I’m in the middle (let’s say at the beginning) of this specialization, only after first course (because only one was available so far, can’t wait for more). I think it’s quite amazing. I was looking for data science course in Python which will show me how to work with real data, with wrong formatting or missing data, and this is really great place to start. They give you basics, how it works (videos are really helpful), but you really learn on the examples. Sometimes it is hard to get right answer (sometimes due to vague questions) and it’s really frustrating, but hey! Data science is not so easy in the real life and employer’s requests not so clear as well. People are also really helpful at the course’s forum. So far so good.

 

  1. Python for Data Science and Machine Learning Bootcamp – Udemy

 

I’m in the middle of this course. It nicely prepared, you can even start almost without any Python expertise as the course provides crash course for Python. It has even step-by-step tutorial how to install Python version you need. Everything is prepared with Jupyter – big plus for that. You can try for yourself the code every time you need.
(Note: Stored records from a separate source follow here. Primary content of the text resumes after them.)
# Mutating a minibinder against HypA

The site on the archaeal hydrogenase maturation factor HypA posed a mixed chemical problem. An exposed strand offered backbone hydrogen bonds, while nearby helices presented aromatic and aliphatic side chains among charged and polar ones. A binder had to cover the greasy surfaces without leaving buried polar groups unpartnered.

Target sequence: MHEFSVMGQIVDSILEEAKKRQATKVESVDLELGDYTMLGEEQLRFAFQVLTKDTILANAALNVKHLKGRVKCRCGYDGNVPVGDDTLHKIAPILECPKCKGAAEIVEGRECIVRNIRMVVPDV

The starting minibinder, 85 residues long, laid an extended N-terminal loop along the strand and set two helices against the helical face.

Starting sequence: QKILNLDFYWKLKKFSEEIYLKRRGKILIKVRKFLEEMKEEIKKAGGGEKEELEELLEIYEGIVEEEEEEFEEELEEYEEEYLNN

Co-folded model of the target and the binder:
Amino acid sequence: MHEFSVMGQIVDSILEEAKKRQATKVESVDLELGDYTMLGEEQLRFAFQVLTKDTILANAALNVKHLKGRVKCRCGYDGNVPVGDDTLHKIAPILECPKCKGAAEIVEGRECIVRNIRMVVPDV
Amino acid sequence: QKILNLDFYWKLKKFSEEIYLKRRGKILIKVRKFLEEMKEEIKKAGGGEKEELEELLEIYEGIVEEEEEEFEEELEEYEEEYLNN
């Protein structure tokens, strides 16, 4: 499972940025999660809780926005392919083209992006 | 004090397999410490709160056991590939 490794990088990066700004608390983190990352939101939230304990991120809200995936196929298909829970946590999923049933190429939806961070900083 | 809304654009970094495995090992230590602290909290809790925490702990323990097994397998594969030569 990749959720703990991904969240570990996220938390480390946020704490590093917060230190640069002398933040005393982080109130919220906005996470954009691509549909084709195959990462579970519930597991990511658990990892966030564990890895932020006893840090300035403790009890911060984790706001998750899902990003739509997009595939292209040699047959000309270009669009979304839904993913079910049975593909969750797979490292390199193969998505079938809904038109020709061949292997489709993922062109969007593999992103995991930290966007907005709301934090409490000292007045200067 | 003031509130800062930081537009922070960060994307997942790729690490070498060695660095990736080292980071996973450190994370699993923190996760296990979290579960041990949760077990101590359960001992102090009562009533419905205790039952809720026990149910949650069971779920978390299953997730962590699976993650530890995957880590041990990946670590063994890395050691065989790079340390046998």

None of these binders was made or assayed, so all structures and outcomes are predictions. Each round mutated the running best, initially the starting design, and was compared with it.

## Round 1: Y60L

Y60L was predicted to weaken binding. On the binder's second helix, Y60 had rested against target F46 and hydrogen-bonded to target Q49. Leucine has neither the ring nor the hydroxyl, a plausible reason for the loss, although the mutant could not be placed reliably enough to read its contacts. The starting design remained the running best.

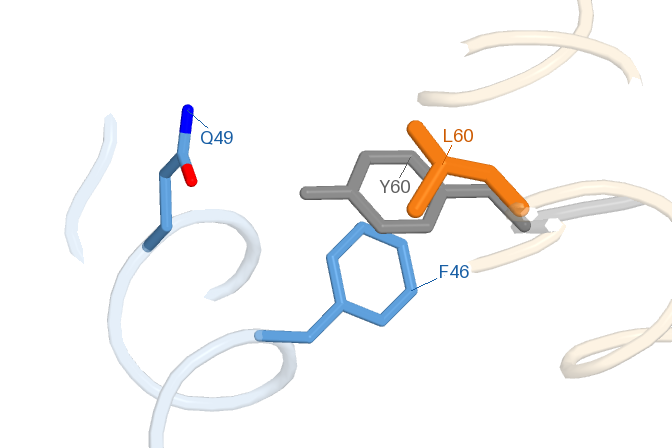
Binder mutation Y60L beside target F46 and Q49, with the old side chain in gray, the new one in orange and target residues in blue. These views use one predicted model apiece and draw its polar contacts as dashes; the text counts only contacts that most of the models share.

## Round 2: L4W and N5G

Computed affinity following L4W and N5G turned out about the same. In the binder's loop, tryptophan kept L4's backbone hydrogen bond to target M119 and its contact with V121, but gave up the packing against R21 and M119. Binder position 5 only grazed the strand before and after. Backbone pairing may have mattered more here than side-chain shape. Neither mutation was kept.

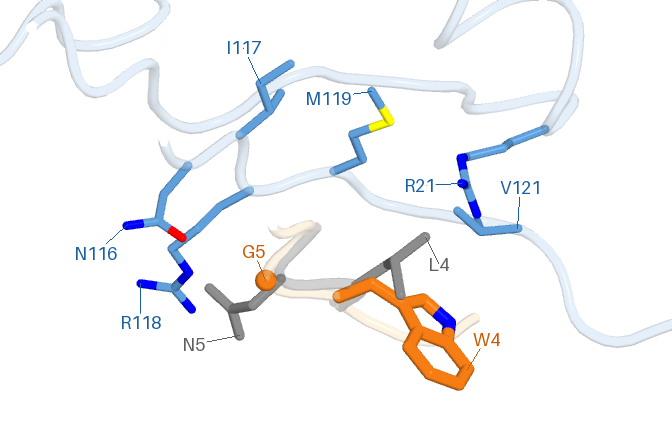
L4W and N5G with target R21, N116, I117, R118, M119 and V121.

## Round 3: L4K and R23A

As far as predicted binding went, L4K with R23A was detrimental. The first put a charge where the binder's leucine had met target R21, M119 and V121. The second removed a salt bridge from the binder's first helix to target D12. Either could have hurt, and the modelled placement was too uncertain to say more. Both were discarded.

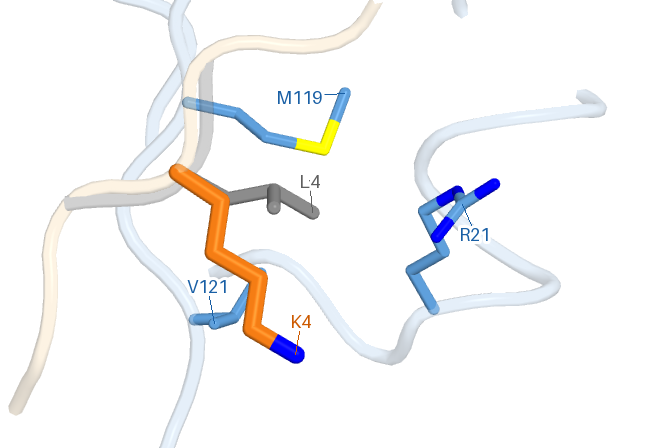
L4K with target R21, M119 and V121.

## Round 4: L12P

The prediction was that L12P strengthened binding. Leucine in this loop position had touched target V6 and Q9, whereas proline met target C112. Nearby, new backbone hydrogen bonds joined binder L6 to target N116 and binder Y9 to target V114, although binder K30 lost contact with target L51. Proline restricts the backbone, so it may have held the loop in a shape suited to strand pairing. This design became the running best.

It not really challenging most of the time as if something is too hard for you, you can just check the answer in the other Jupyter notebook, but it’s up to you if you do.

 

To briefly sum up, I really recommend online courses like these proposed by Coursera and Udemy. You can always find something new to learn. I think that you have to be more careful on Udemy, where there are many short, not so worthy, courses, but you can also find really well-prepared stuff. Of course: sometimes you will find a course not really useful for yourself, or too easy or too hard, but it will broaden your knowledge somehow, always.

 

Funny fact: while my boyfriend was spending his money on games on Steam sale, I spent mine on Udemy sale ;).